- AIM OF THE TASK
From the line containing "What does Arg46Ser, in" to the line containing "Arg46Ser near the" in the records below, set down every line exactly as it stands, both ends included, and skip the pictures.

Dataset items
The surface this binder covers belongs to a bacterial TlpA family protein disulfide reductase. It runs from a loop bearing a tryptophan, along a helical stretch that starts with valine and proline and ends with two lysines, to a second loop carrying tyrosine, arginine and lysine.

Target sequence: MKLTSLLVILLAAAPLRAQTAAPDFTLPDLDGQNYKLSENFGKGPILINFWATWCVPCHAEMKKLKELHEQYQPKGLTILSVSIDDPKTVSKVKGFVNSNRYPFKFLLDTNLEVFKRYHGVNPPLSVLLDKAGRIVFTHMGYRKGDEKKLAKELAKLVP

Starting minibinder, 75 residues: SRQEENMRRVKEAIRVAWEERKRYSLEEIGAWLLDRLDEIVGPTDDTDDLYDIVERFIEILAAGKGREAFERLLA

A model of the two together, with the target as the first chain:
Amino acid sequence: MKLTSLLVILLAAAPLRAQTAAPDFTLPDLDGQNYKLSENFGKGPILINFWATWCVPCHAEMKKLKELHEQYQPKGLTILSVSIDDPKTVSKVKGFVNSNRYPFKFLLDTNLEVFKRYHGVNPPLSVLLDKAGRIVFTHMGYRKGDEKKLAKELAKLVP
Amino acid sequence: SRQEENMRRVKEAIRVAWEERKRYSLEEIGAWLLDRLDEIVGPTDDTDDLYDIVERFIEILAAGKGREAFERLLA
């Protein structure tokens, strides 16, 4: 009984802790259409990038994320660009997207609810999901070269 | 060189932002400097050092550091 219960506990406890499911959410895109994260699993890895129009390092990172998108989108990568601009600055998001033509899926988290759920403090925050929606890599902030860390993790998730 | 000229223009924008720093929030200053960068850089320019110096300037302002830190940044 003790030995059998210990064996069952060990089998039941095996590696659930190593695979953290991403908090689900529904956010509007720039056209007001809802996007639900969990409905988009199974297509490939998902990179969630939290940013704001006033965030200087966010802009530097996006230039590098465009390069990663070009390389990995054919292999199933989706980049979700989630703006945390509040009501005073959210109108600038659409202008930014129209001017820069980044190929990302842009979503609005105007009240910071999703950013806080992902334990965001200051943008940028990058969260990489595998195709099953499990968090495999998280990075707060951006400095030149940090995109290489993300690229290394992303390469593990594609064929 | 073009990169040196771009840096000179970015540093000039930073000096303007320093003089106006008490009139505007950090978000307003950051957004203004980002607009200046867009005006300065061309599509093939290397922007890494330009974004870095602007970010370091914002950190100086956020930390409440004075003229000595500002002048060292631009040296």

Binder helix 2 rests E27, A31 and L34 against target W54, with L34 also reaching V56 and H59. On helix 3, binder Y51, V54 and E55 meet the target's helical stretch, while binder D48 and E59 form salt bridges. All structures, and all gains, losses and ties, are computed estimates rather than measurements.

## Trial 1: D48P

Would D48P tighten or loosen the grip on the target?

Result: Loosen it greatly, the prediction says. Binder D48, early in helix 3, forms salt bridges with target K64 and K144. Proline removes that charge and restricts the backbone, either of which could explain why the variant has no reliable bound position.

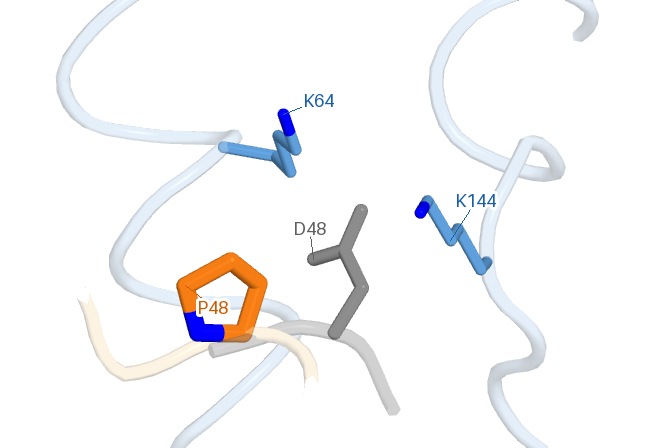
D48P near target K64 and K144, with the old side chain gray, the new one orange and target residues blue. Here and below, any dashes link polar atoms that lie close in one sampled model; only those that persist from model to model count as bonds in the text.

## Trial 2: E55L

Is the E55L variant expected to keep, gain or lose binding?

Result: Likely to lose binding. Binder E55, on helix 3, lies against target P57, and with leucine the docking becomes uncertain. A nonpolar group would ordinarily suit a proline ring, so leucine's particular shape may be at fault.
---
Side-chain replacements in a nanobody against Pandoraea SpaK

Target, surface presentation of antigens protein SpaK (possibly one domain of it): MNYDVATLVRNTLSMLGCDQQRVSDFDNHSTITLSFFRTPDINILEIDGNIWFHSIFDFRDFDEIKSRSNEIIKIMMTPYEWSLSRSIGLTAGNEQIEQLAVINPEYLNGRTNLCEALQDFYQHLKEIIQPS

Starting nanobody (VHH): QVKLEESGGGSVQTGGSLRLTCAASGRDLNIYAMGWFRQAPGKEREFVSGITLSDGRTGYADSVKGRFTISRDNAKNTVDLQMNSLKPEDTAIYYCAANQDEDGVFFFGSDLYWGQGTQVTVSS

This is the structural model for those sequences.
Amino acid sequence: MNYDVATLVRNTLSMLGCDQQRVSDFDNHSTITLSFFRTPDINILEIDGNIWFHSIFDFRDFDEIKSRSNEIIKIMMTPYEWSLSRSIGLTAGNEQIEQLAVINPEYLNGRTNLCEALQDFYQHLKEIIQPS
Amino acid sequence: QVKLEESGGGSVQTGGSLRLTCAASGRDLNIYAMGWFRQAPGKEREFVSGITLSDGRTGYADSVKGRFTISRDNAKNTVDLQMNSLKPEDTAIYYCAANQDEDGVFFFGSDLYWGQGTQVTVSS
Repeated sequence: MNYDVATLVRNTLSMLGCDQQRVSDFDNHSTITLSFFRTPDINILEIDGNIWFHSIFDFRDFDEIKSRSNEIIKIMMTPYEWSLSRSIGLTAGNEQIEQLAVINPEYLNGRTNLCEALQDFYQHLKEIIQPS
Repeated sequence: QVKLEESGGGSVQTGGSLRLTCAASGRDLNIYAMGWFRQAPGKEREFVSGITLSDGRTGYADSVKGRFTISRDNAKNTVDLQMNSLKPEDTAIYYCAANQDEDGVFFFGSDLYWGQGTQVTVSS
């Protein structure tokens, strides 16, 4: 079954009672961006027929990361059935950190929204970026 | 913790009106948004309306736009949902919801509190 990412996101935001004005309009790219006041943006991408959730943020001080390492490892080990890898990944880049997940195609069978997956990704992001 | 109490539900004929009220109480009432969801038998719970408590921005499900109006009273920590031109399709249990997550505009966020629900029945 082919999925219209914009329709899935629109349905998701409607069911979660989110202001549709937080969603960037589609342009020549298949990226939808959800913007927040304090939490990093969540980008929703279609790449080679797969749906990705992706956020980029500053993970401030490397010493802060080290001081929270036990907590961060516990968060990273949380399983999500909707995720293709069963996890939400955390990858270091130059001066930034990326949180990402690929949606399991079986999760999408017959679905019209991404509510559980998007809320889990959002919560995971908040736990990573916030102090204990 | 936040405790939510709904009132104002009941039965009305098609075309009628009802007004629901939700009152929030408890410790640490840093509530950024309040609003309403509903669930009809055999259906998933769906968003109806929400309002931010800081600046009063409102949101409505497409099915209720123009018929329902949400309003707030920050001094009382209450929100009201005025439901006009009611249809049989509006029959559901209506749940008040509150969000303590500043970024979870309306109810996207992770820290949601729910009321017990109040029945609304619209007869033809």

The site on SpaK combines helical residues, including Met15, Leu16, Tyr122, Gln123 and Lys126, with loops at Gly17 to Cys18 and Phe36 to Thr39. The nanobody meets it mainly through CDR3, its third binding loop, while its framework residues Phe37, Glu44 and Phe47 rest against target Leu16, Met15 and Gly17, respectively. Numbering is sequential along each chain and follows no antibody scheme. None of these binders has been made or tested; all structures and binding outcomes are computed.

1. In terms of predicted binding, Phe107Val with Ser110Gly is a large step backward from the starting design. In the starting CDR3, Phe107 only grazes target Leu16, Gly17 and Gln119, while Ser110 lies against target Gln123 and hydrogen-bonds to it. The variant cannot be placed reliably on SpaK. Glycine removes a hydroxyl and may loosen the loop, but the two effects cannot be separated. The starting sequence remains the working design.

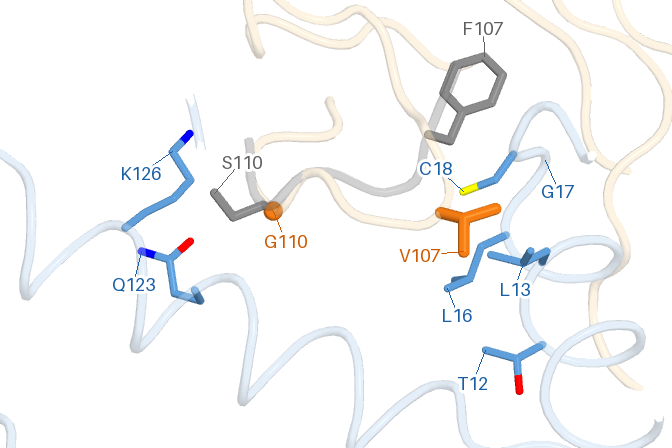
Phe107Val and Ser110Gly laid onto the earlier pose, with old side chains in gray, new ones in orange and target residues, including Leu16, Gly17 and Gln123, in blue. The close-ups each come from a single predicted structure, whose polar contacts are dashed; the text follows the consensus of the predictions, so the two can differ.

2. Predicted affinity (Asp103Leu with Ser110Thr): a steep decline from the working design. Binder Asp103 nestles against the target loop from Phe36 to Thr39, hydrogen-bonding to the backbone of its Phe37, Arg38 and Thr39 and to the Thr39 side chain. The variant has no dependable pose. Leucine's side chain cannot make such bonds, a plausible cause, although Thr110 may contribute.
--
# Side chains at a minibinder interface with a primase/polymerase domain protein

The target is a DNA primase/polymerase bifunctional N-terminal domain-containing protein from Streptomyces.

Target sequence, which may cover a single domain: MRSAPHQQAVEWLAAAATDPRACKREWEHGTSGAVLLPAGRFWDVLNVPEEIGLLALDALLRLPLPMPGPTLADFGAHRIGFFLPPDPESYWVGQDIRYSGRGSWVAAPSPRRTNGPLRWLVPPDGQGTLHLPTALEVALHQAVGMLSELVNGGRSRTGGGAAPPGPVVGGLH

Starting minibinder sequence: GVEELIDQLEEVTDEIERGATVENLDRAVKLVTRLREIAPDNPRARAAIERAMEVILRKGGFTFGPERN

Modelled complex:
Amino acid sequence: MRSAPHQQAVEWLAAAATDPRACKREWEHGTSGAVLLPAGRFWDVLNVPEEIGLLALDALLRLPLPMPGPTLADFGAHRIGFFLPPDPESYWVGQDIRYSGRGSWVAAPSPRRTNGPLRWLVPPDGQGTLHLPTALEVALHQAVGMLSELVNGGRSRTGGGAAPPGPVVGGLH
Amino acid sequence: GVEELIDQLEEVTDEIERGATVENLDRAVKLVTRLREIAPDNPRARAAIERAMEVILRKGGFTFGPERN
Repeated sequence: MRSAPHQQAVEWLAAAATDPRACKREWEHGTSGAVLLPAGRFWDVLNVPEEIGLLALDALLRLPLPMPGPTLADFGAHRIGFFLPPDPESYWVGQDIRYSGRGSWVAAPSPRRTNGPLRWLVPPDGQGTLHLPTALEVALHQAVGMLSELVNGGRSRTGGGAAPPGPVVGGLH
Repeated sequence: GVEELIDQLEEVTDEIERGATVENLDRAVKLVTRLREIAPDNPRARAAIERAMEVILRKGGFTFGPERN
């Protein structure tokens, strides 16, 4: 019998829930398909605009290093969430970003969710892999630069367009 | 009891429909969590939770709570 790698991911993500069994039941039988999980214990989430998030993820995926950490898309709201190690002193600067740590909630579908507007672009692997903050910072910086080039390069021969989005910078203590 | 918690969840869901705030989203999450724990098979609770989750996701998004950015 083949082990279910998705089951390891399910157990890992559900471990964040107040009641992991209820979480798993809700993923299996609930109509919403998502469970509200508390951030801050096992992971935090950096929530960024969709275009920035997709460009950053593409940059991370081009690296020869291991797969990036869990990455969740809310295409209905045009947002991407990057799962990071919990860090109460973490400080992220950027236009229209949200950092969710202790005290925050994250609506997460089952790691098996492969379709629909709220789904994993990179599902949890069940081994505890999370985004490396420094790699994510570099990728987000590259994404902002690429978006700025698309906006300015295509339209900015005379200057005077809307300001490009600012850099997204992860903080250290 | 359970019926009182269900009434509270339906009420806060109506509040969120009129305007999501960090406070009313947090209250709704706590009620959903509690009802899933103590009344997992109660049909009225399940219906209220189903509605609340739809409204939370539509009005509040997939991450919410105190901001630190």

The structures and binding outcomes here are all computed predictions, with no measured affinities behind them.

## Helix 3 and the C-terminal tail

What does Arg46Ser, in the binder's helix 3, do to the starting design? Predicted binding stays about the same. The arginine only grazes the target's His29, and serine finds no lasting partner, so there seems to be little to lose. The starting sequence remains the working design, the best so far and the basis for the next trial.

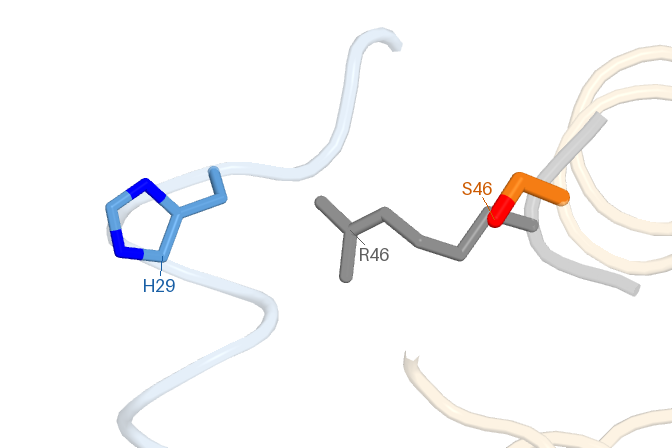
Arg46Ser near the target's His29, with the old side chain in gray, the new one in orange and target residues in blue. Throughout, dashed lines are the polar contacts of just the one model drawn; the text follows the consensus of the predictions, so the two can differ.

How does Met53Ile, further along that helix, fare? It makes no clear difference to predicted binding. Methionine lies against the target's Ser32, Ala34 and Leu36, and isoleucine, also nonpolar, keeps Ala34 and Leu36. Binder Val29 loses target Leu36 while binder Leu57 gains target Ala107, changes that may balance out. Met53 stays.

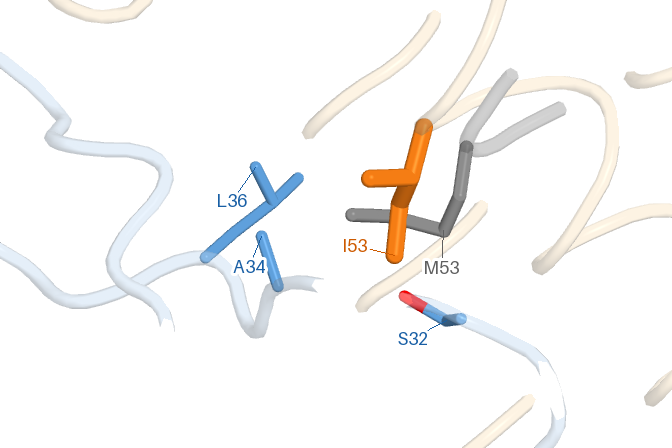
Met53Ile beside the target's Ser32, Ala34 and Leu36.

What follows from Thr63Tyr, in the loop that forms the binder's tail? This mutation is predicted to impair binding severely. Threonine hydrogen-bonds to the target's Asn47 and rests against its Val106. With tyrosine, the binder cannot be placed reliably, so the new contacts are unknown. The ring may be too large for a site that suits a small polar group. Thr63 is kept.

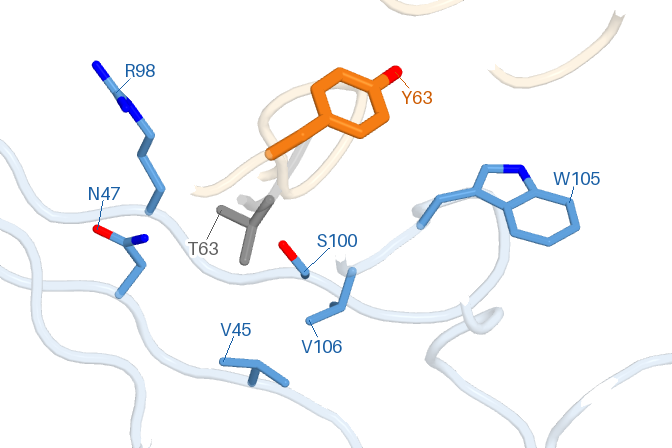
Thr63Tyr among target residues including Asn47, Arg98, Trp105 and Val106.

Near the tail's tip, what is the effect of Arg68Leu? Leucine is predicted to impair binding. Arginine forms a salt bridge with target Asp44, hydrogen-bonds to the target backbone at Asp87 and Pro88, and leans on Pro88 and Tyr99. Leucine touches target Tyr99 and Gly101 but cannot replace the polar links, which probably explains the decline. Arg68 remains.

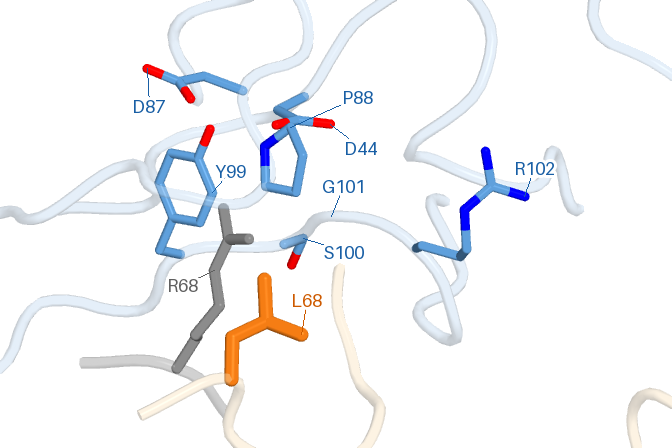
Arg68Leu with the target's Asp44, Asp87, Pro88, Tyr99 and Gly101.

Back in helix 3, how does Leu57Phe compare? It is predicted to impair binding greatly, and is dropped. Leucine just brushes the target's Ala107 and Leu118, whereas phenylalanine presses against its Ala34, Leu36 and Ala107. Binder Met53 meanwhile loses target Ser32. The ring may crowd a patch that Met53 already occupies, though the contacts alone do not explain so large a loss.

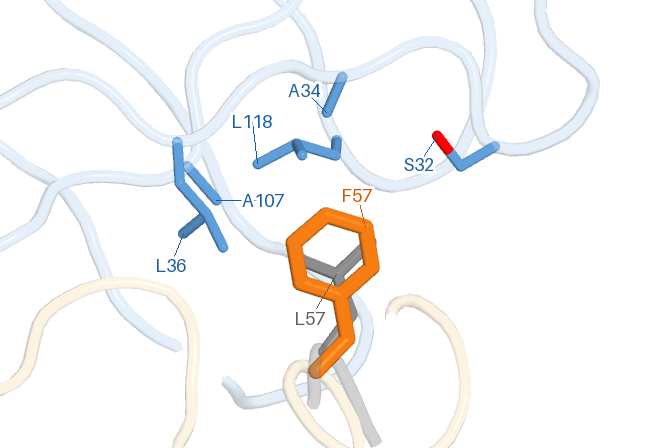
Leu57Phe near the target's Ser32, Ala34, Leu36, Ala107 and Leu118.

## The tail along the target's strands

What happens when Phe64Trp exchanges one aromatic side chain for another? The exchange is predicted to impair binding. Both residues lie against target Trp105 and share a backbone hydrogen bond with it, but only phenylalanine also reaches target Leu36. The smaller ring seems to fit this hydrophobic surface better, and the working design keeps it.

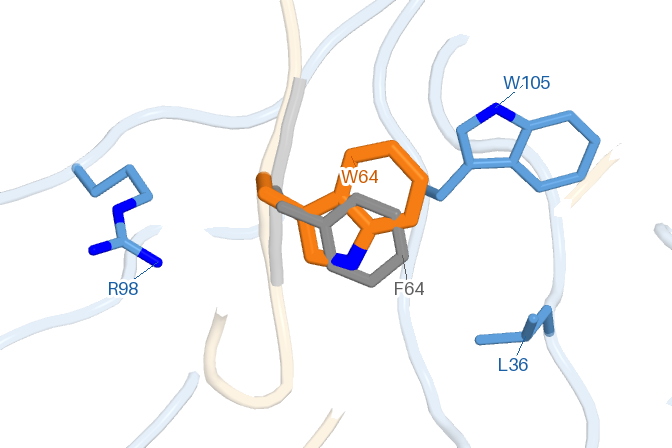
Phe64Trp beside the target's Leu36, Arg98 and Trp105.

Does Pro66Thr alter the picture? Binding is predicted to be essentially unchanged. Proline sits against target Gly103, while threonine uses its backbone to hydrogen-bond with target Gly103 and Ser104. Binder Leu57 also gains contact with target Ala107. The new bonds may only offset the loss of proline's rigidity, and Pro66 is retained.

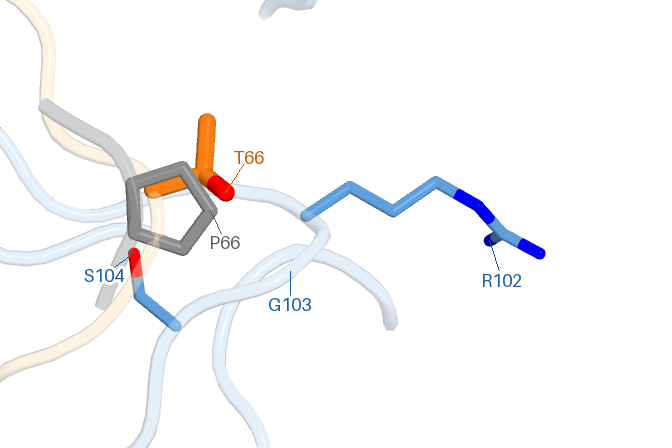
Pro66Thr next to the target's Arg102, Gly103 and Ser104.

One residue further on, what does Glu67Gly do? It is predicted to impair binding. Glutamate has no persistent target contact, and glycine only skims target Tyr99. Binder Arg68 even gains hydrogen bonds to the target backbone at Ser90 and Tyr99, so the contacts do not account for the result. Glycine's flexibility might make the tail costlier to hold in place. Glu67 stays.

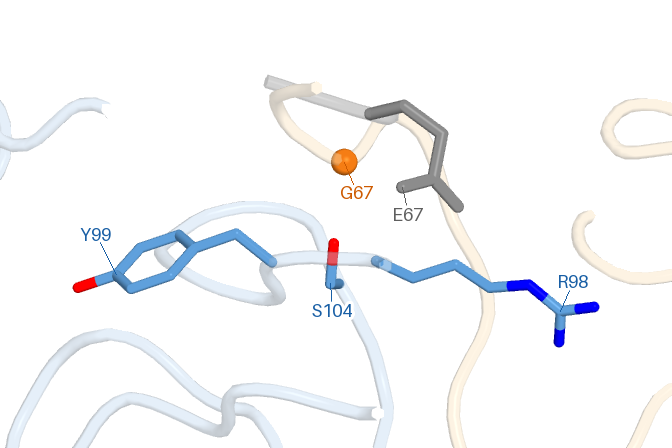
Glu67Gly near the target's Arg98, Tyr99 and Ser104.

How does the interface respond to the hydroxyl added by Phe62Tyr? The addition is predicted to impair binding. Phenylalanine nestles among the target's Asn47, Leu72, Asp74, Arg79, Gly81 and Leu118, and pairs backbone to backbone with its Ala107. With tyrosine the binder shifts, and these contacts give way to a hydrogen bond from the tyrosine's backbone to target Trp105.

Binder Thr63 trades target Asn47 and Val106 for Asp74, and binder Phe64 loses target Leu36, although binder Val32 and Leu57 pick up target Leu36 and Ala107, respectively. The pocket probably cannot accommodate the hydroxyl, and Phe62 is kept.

- TASK ANSWER
What does Arg46Ser, in the binder's helix 3, do to the starting design? Predicted binding stays about the same. The arginine only grazes the target's His29, and serine finds no lasting partner, so there seems to be little to lose. The starting sequence remains the working design, the best so far and the basis for the next trial.

Arg46Ser near the target's His29, with the old side chain in gray, the new one in orange and target residues in blue. Throughout, dashed lines are the polar contacts of just the one model drawn; the text follows the consensus of the predictions, so the two can differ.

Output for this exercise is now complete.